STUDY MATERIAL:
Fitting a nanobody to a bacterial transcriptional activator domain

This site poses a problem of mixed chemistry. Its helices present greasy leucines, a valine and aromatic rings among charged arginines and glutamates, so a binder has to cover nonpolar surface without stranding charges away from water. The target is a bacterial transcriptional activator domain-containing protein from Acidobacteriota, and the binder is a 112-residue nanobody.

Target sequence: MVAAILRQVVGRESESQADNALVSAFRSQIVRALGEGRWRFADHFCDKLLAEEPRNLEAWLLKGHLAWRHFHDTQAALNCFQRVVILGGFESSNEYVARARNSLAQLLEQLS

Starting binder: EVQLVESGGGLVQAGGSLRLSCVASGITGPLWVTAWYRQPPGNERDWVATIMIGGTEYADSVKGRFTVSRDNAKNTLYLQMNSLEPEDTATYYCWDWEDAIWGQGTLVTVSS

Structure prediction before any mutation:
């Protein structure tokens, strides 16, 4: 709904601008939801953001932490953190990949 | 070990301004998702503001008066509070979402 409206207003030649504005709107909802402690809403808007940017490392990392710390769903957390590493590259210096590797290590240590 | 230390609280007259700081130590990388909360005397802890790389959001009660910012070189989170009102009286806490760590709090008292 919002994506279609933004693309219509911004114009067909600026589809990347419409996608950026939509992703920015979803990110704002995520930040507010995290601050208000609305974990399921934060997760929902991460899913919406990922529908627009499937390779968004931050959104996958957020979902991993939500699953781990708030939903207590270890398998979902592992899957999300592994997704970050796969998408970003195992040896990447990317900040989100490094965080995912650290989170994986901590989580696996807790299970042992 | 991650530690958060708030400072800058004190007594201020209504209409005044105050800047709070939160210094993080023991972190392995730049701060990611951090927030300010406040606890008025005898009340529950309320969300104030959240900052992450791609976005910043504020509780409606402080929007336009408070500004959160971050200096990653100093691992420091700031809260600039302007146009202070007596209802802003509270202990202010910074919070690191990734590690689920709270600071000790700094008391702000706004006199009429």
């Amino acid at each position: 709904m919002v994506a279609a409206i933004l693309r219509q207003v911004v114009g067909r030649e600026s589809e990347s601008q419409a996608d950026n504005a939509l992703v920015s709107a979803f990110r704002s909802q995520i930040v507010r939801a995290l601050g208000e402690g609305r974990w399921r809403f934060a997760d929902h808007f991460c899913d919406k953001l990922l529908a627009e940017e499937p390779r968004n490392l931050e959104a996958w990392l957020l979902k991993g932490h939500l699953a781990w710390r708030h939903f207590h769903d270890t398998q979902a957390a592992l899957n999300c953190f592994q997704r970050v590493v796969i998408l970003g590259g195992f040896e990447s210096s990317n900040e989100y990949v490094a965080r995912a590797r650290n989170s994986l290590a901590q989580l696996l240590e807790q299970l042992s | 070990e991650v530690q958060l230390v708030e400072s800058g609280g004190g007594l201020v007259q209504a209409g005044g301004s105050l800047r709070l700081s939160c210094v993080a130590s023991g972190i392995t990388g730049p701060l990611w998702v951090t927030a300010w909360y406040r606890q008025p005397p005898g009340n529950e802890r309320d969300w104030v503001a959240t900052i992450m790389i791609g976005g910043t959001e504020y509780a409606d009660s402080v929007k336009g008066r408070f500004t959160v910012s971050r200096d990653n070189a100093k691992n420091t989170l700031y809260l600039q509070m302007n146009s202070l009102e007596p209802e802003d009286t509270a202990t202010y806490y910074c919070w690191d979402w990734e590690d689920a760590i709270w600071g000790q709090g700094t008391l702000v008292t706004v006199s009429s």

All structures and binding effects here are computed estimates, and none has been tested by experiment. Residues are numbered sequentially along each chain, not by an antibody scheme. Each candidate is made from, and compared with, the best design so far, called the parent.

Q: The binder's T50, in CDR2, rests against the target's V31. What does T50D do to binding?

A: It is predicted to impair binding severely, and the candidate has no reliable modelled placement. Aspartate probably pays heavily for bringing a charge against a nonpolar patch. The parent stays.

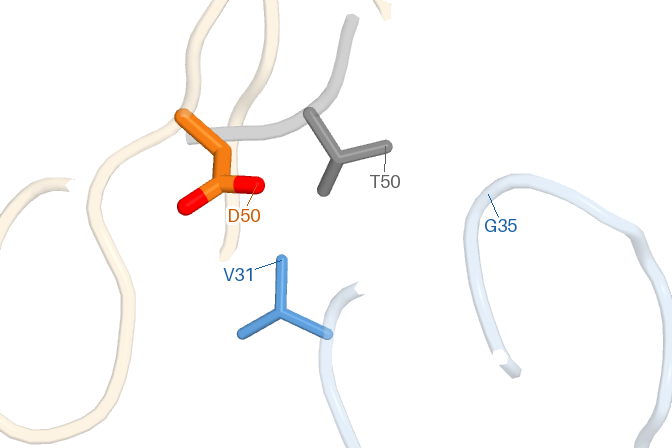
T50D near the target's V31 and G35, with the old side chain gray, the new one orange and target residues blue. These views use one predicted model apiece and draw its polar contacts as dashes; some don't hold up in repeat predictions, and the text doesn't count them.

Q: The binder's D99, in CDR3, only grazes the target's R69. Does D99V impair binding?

YOUR OBJECTIVE:
Print, from the entries above, the line with "Q: The binder's T50, in", the line with "A: It is predicted" and all lines between them, exactly and with nothing else.

SOLVED EXERCISE:
Q: The binder's T50, in CDR2, rests against the target's V31. What does T50D do to binding?

A: It is predicted to impair binding severely, and the candidate has no reliable modelled placement. Aspartate probably pays heavily for bringing a charge against a nonpolar patch. The parent stays.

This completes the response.